Anak yang sehat dan ceria merupakan sumber kebahagiaan orang tua, dan orang tua yang cerdas akan memilih cara terbaik untuk mempertahankan keceriaan buah hatinya, bahkan ketika mereka sakit asma. Asma adalah salah satu penyakit tidak menular yang telah menjadi perhatian dunia dan membutuhkan perhatian para orang tua.

Anak sehat dan ceria merupakan sumber kebahagiaan orang tua. Agar anak tetap sehat, maka orang tua akan mengusahakan agar anak mengonsumsi vitamin D agar tidak kena asma.  Asma adalah salah satu penyakit tidak menular yang telah menjadi perhatian dunia dan membutuhkan perhatian para orang tua.

Anak yang kekurangan vitamin D berisiko kena asma 1,35 kali lebih tinggi dibanding anak cukup vitamin D. Pada orang dewasa, meski risiko asma tidak naik, mereka lebih kerap sesak napas dibanding orang dengan vitamin D cukup.
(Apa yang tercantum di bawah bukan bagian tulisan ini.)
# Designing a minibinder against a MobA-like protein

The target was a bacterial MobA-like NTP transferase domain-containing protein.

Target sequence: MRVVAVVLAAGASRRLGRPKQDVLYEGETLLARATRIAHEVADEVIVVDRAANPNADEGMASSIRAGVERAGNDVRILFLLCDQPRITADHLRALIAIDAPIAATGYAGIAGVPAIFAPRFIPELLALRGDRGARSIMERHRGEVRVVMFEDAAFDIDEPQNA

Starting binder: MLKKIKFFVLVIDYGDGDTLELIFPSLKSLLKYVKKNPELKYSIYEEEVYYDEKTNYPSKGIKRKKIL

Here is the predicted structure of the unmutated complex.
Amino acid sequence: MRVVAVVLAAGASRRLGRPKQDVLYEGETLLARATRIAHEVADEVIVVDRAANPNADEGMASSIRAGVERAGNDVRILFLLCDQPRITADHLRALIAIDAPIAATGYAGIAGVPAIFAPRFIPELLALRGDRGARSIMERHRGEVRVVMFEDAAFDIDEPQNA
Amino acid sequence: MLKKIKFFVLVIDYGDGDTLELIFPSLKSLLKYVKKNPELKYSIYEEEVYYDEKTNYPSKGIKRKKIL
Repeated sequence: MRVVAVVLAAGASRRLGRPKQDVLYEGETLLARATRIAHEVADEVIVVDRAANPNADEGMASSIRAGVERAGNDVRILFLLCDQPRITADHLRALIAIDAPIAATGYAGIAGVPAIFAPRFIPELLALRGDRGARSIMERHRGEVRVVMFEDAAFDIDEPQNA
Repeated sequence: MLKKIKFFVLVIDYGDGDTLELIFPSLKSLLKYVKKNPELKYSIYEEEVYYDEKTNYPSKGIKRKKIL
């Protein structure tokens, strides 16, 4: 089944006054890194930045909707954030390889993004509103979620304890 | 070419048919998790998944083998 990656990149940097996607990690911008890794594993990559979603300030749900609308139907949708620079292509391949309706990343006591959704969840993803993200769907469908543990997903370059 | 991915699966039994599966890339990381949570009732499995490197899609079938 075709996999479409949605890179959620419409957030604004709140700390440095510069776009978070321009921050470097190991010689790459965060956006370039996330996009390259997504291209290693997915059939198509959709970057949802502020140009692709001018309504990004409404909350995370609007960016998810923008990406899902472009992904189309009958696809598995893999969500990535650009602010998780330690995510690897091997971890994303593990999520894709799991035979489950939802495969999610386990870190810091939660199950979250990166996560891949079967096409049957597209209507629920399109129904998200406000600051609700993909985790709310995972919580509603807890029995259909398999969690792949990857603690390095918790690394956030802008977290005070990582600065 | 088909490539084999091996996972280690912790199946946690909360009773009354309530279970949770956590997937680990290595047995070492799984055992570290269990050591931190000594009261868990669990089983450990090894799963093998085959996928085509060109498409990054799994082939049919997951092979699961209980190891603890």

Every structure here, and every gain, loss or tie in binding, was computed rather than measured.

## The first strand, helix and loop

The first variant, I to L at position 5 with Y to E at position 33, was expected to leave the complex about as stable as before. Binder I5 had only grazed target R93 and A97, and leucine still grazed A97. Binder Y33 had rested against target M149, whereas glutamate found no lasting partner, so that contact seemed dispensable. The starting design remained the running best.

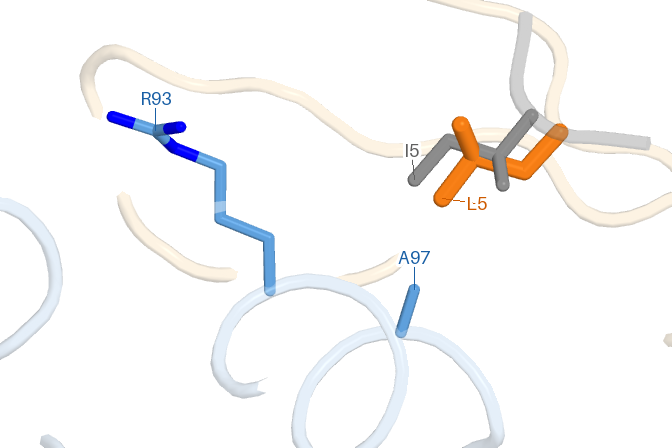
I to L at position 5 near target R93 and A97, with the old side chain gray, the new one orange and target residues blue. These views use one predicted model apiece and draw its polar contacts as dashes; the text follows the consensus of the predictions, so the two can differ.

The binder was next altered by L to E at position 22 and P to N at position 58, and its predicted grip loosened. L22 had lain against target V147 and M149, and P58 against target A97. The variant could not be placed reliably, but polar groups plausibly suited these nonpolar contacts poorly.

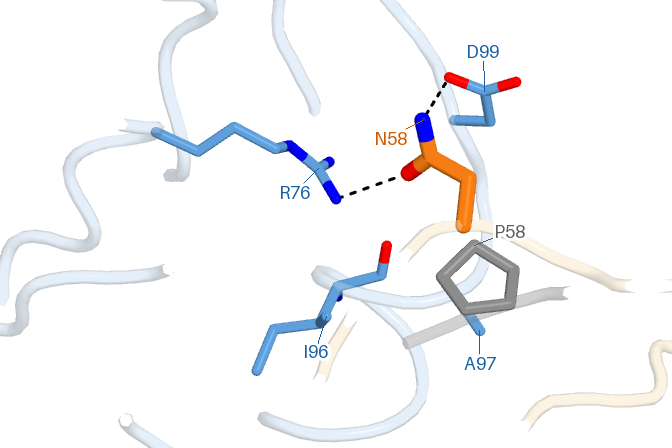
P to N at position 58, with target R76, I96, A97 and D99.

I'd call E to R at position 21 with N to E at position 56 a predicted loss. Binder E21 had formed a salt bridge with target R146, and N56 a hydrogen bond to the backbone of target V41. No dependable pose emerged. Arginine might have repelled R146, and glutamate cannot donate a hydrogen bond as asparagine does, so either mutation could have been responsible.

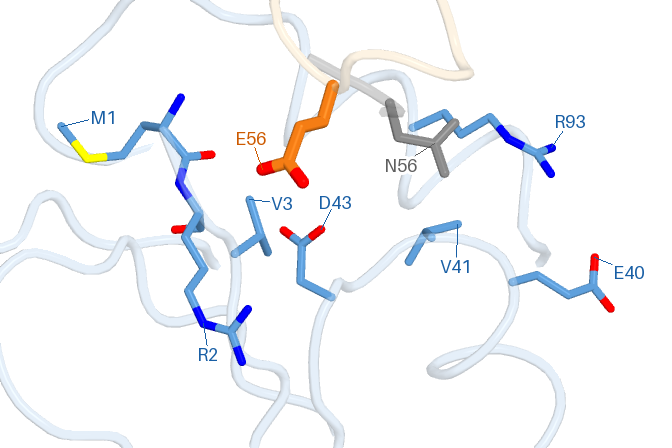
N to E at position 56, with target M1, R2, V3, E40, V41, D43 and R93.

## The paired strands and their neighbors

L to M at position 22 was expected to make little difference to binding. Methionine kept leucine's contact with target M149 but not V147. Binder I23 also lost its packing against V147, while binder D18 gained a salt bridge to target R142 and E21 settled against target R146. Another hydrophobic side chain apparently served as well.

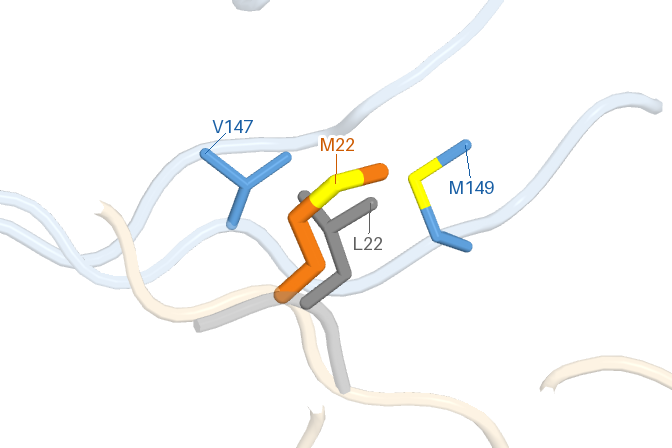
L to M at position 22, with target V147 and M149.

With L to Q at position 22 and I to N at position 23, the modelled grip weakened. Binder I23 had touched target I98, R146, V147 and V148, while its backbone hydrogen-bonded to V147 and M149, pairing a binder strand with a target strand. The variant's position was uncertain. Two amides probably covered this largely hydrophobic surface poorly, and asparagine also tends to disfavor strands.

Pada pertemuan American Public Health Association di Denver, Selasa ( 8/11 ),Yueh-Ying Han, asisten profesor kesehatan respirasi, alergi, dan imunologi the Universicty of Pittsburgh School of Medicine, menduga level vitamin D rendah menekan level peradangan.

Sumber : Kilas Iptek / Livescience /ADH.